A Case for Reading Warren Samuel's Last Book
Matt McCaffrey (currently a PhD
candidate in economics at the University of Angers, and the editor of
Libertarian Papers) writes (19 April) in the International Business Times HERE http://www.ibtimes.com/articles/330669/20120419/regulation-free-markets-economy-labor-competition-entrepreneurs.htm
“ Market Will Solve It”
“Again, the problem
often stems from loose metaphors. Take Adam
Smith's famous "invisible hand," for instance. Try explaining to the
passers-by that we don't need legal restrictions on market
activities because there is an invisible hand that will sort it all out. You're
far more likely to inspire your own commitment to the local mental health center than social change. This is why
it is necessary to constantly remind ourselves exactly what it is we mean when
speaking in such metaphors.
Smith wasn't positing the
existence of some all-seeing economic force
which would magically solve problems. All he meant was that the division of
labor (and thus, the market) makes it in
everyone's interest to serve the interests of others. So even when we talk about competition in the market, we're really
talking about a powerful form of social cooperation.”
Comment
There I
was thinking that Matt McCaffrey was doing great in his article criticizing the
over-use by modern economists of ‘loose metaphors’ like the invisible hand,
when he added “all he (Adam Smith) meant” was ….etc., and went off the rails.
True,
Matt didn’t add the usual nonsense among modern economists about “selfishness
leading to public benefits”, which is an improvement, but his reference to the
“division of labour” is quite out of place, though I understand what he meant.
The
metaphor used by Smith was confined to the specific case of a merchant trader
who felt insecure trading abroad, hence for that reason he traded
“domestically”, and this had the consequence that domestic capital investment
increased by the amount of his capital (i.e., the whole is the sum of its
parts).

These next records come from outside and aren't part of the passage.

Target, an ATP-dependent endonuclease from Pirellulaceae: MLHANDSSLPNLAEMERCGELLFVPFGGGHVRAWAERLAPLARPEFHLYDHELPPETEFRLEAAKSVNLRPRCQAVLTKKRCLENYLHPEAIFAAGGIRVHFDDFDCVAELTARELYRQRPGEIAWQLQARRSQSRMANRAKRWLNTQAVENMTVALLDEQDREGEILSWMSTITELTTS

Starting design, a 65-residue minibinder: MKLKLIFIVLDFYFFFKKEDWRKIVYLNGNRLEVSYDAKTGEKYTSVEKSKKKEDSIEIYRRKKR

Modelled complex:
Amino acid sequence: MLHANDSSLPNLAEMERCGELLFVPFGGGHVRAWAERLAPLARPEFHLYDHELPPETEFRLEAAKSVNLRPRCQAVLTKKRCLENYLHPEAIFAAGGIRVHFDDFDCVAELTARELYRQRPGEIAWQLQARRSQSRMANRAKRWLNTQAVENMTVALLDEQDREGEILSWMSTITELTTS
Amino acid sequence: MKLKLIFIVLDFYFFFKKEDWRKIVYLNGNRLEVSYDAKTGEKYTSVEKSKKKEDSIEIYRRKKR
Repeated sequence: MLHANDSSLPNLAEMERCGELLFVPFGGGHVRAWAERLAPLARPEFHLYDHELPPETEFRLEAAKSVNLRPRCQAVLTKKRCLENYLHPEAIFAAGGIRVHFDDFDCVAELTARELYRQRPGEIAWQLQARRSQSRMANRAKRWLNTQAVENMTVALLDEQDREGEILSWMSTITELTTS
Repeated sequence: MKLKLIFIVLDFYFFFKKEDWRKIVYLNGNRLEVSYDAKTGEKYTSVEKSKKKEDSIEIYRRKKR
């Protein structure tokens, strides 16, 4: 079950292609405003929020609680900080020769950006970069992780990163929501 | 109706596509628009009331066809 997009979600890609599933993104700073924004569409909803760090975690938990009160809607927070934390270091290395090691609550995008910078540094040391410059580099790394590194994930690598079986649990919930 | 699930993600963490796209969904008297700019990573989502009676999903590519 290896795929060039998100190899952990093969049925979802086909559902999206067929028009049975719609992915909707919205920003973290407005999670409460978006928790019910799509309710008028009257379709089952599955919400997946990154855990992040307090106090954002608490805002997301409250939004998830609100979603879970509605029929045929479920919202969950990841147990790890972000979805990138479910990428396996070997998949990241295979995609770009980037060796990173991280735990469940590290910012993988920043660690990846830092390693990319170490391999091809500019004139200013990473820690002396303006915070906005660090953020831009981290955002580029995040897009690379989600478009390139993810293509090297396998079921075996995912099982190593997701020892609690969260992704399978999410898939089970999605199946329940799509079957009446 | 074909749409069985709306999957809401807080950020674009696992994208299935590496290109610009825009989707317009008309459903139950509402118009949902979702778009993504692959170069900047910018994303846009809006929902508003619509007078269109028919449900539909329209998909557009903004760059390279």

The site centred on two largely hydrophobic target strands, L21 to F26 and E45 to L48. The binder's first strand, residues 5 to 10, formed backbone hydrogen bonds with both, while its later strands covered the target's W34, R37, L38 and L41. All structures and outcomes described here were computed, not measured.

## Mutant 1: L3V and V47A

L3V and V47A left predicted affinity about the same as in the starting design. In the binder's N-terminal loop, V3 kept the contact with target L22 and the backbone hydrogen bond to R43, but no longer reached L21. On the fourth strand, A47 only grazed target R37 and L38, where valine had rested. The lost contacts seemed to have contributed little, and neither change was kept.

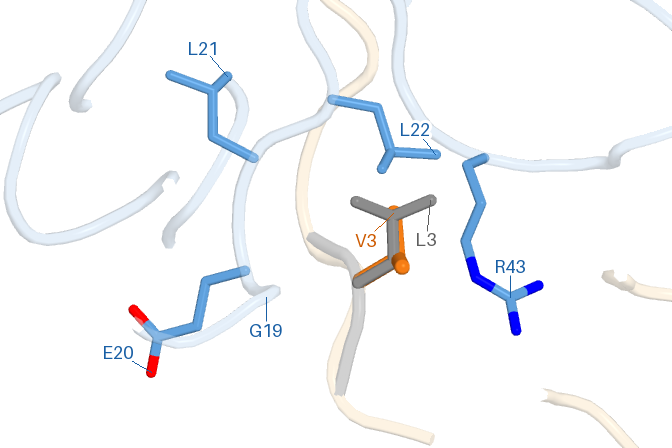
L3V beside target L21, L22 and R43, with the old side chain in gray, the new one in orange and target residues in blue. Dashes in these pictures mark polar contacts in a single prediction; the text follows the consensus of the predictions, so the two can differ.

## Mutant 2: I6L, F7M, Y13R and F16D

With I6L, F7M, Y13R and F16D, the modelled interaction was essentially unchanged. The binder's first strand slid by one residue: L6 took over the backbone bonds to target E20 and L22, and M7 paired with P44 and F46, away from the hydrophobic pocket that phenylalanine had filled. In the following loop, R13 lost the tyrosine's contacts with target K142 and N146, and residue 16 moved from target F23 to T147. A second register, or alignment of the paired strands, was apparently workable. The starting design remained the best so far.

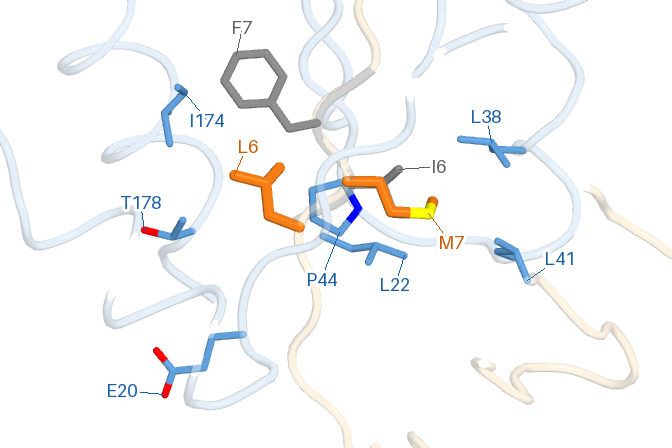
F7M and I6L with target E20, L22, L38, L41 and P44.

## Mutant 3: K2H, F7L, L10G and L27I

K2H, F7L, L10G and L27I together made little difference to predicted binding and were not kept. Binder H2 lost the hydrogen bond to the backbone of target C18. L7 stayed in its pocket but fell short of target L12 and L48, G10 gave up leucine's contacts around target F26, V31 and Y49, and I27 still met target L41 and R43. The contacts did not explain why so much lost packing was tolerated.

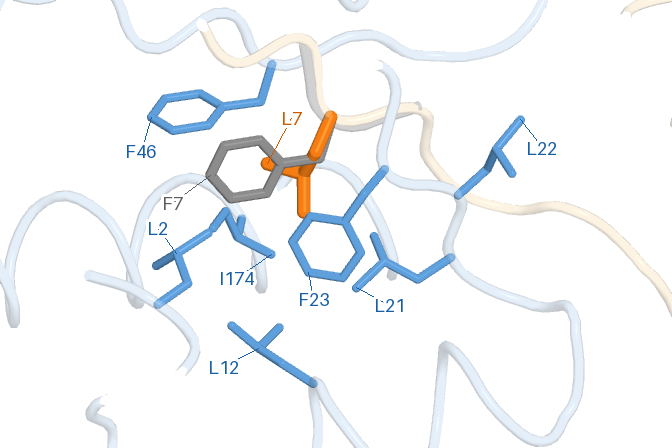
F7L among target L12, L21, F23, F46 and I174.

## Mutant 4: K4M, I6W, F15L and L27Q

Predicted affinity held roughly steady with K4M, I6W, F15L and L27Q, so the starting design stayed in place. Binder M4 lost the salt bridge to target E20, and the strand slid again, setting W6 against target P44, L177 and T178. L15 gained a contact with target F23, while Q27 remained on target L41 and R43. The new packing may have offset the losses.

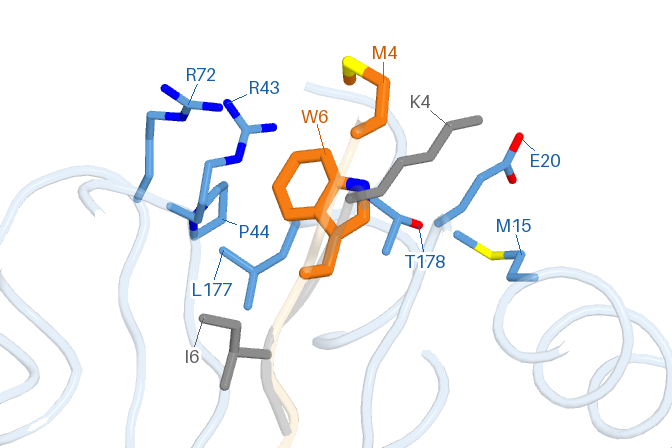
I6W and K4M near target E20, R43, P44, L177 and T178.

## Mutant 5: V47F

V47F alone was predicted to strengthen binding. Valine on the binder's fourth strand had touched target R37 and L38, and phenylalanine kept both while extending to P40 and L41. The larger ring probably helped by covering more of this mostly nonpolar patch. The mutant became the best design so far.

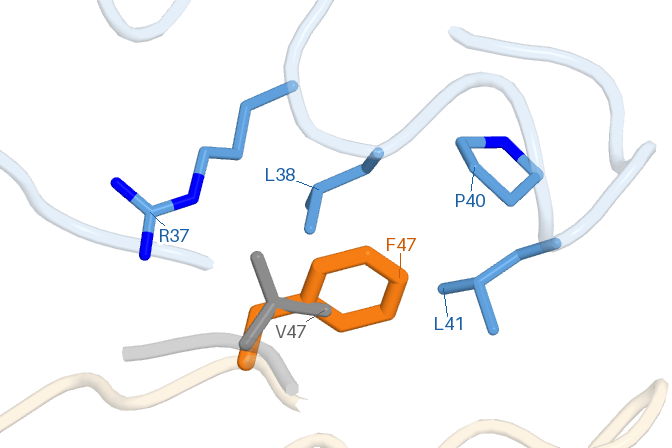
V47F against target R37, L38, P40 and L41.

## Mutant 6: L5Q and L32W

He only intended his own security, but this intention, was
metaphorically defined by Smith as the merchant being “led by an invisible
hand” (we cannot see inside his head), but its consequence was that it added to
‘annual revenue and employment”, which in Smith’s view was a public benefit.
Metaphors
describe their objects in a “more striking and interesting manner’ and the
object of Smith’s use of the IH metaphor in this case is clear; it is the
merchant’s insecurity. The “invisible hand” as a metaphor does not exist in
reality. There is no “invisible hand”!
All
modern (post 1940) attempts to explain the “invisible hand” as a metaphor for
markets, supply and demand, the division of labour, the price system, and any
of a dozen other assertions are pure inventions, as are their attributions to
Adam Smith. He mentioned the IH metaphor only once in Wealth Of Nations in Book
IV when dealing with “mercantile political economy”, and never mentioned it in
Books I and II where he covered in detail how markets and the division of
labour, etc.
Recent
frustrations with modern claims for the invisible hand notwithstanding, there
is no substance to these assertions in relation to Adam Smith. The recent, and last,
work of Warren Samuels “Erasing the Invisible Hand: essays on an elusive and
misunderstood concept” (Cambridge University Press, 2011) documents in detail
the dead-end that belief in the existence of an invisible hand became for
modern economics after 1948. I recommend to Matt McCaffrey that he consult it.